I'm stuck with this particular problem:

It states the following:

A circle is inscribed in a triangle whose $M$, $N$, and $Q$ are tangential points. The lengths of $CB=40$ and $AB=9$.

$\textrm{Find CM-AN}$

First off, I must say the segment line notation is hard for me to understand. Therefore, I assigned single letter variables such as used in algebra to the lengths which were tangential to the circle.

There is a lemma? which states the lengths from a point $P$ which are tangential to a circle have the same length therefore I assigned $CM=a$ ,$MB=b$ and $AN=c$.

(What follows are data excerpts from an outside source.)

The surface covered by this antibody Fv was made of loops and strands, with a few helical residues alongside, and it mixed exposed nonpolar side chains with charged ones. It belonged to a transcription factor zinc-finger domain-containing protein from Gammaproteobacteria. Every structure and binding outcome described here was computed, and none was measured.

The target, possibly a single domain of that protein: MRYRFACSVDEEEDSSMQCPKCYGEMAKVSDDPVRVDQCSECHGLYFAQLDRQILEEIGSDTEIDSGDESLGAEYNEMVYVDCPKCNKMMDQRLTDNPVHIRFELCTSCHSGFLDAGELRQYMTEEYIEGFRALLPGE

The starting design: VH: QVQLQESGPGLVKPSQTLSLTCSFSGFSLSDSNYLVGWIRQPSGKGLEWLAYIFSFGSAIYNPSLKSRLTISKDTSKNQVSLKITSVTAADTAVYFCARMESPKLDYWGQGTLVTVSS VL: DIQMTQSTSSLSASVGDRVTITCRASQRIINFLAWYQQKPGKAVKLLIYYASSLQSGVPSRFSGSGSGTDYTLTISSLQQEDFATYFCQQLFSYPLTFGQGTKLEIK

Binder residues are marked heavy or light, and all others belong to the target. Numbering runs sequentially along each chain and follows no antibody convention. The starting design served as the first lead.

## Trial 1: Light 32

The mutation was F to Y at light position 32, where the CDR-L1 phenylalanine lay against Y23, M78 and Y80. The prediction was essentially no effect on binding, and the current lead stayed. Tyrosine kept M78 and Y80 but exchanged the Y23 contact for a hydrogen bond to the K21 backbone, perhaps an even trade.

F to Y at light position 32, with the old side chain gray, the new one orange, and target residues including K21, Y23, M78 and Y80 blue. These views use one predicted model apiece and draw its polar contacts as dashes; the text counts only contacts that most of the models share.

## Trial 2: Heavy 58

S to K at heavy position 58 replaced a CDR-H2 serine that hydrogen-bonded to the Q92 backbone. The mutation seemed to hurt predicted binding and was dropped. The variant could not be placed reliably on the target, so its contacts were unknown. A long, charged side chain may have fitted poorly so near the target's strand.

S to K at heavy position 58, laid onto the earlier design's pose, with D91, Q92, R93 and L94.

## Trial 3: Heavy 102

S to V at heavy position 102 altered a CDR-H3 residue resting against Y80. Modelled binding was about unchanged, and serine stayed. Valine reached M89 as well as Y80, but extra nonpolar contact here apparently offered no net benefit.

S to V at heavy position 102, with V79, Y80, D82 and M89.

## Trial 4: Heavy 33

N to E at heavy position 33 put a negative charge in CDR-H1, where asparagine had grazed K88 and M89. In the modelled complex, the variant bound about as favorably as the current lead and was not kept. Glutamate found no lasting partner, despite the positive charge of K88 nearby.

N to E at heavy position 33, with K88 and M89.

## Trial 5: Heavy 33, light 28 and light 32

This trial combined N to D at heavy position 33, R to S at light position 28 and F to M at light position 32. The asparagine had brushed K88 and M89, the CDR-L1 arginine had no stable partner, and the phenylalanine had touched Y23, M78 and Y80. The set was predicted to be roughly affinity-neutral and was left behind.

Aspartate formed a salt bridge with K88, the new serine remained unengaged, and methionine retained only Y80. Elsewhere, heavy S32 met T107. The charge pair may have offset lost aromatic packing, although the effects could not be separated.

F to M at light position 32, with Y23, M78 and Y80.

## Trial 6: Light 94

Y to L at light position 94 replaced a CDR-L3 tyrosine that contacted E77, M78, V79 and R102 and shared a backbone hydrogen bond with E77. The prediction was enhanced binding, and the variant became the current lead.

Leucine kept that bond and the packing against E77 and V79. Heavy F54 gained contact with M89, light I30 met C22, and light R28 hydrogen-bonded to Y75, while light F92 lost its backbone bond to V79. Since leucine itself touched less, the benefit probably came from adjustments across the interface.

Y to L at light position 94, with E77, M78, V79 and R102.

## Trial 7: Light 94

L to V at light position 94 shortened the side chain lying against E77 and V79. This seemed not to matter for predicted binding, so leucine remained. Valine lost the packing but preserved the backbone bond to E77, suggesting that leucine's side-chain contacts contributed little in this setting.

The picture resulting from this is below:



As a result I figured out these relationships held:

$a+b=40$
$b+c=9$

Since what it is asked is $a-c$ it can be obtained from the previous equations as:

$a+b=40$
$-b-c=-9$

$a-c=31$

Therefore the answer should be $31$. However, I felt that the problem did not address other unknowns, which left me pondering...

As a result, I've redrawn the problem in this diagram:



I don't know if from the data provided and I'm referring to the radius of the circle, and the angles $\omega$, $\beta$ and $\phi$, and also the lengths of the lines painted with yellow, orange and navy. Can those be obtained?

I do not have much knowledge in geometry, but I recall there were two properties called Pitot and Poncelet and I don't know whether they apply in this problem and, moreover, what they are about. If somebody can help me with a redrawn diagram or hand-drawn sketch, that would be much appreciated.

If possible, can the explanations also follow the style I used? In other words, avoiding the use of segment line notation. Thanks in advance.

Last edited by skipjack; December 23rd, 2017 at 09:29 PM.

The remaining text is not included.